Startup Predicts Failures in Electronics by Eyeing the Chips Inside
As increasingly complex circuitry is compressed into today's chips, ProteanTecs promises to predict failures inside them using artificial intelligence. The company claims that its products can point out potential defects and other inefficiencies before chips are produced, trimming development time. They can also be used to monitor their performance and overall health after the chips are deployed in the field, boosting system reliability, the startup says.
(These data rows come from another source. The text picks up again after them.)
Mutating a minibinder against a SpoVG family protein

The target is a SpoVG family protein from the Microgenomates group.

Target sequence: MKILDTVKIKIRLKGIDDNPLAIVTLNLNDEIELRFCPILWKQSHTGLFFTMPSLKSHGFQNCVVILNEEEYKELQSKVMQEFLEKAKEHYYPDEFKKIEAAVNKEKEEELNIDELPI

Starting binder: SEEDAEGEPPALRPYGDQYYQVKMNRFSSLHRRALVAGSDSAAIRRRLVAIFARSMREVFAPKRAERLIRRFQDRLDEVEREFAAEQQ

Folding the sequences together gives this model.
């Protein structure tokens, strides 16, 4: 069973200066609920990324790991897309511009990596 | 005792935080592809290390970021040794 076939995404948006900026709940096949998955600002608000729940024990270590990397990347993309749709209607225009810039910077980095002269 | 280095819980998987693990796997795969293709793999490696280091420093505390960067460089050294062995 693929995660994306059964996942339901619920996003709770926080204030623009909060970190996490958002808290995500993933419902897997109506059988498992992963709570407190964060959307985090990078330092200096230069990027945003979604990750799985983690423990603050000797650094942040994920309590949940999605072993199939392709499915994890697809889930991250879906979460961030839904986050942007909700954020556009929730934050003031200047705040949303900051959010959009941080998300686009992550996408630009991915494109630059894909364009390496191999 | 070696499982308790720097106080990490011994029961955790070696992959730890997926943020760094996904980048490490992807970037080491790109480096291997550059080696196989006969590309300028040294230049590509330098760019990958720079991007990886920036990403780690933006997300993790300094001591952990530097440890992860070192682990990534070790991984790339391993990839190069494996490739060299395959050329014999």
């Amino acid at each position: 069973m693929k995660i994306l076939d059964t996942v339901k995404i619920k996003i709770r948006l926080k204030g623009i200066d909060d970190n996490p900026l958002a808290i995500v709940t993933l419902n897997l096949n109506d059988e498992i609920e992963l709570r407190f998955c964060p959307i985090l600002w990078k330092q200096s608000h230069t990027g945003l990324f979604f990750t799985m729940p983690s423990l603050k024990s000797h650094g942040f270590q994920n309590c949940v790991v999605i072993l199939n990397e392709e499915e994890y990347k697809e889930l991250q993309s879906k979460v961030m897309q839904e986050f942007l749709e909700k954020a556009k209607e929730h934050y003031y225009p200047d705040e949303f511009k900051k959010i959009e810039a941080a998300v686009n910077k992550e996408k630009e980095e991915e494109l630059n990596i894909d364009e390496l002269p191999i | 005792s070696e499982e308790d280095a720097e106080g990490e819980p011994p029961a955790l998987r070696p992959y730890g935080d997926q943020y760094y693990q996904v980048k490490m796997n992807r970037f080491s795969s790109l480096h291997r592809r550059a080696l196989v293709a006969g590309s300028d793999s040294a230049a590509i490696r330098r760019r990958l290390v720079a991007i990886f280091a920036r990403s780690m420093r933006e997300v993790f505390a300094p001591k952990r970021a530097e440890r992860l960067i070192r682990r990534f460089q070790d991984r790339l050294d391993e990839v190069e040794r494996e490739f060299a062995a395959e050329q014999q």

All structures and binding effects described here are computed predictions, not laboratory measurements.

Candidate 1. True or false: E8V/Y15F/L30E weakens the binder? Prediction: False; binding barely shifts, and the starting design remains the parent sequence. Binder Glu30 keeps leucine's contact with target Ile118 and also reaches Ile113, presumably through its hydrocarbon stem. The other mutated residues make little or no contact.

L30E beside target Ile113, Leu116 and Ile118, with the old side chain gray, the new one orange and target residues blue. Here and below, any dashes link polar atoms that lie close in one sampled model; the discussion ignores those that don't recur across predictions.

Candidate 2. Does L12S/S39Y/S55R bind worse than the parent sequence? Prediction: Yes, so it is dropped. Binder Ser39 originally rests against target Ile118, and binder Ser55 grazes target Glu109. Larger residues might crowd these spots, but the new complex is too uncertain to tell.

ProteanTecs has started turning some heads. On Monday, the startup said that it had raised $35 million in funding from Intel Capital, Viola Ventures, Walden River Ventures, and Avigdor Willenz, the founder of Annapurna Labs and Galileo, among other investors. The company was founded by Shai Cohen, Roni Ashuri and Evelyn Landman—Mellanox's former chief operating officer, senior VP of engineering and VP of product engineering, respectively.
ProteanTecs' main product is a tiny semiconductor core, called an agent, which can be dropped directly into chip designs. The devices serve as sensors delivering data that can be used to root out potential problems that can imperil the chip's performance. Customers can also tap the agents to assess the overall system's reliability while pointing out the source of problems. The system's remaining useful life can also be monitored from the company's cloud.
The company, which has raised $50 million total since it was founded in 2017, intends to use the investment to speed up product development and build out its customer base. "Reliability and predictive maintenance will no longer be a boundless effort and cost, but rather an accessible, accurate and common asset, spanning across the industry," said Lip Bu-Tan, chief executive of Cadence Design Systems and managing partner of Walden River Ventures.
ProteanTecs' tools are designed to be used throughout the chip's lifecycle. The company plans to sell EDA tools that can be used to project hundreds of different permutations of the chip ahead of production. These tools give customers insights into design decisions that affect power, performance, area and cost. Customers can also take advantage of the agents during production to spot potential defects, not only curbing costs but also reducing time-to-market.
"We offer a one-stop cloud-based platform," Shai Cohen, who also serves as the company's chief executive, said in a statement. He added that ProteanTecs uses artificial intelligence and analytics tools to assess the data—what it calls universal chip telemetry, or UCT—dispensed by its agents. "This significantly imporves chip and system production quality, while tracking operational reliability and alerting on faults before they become failures."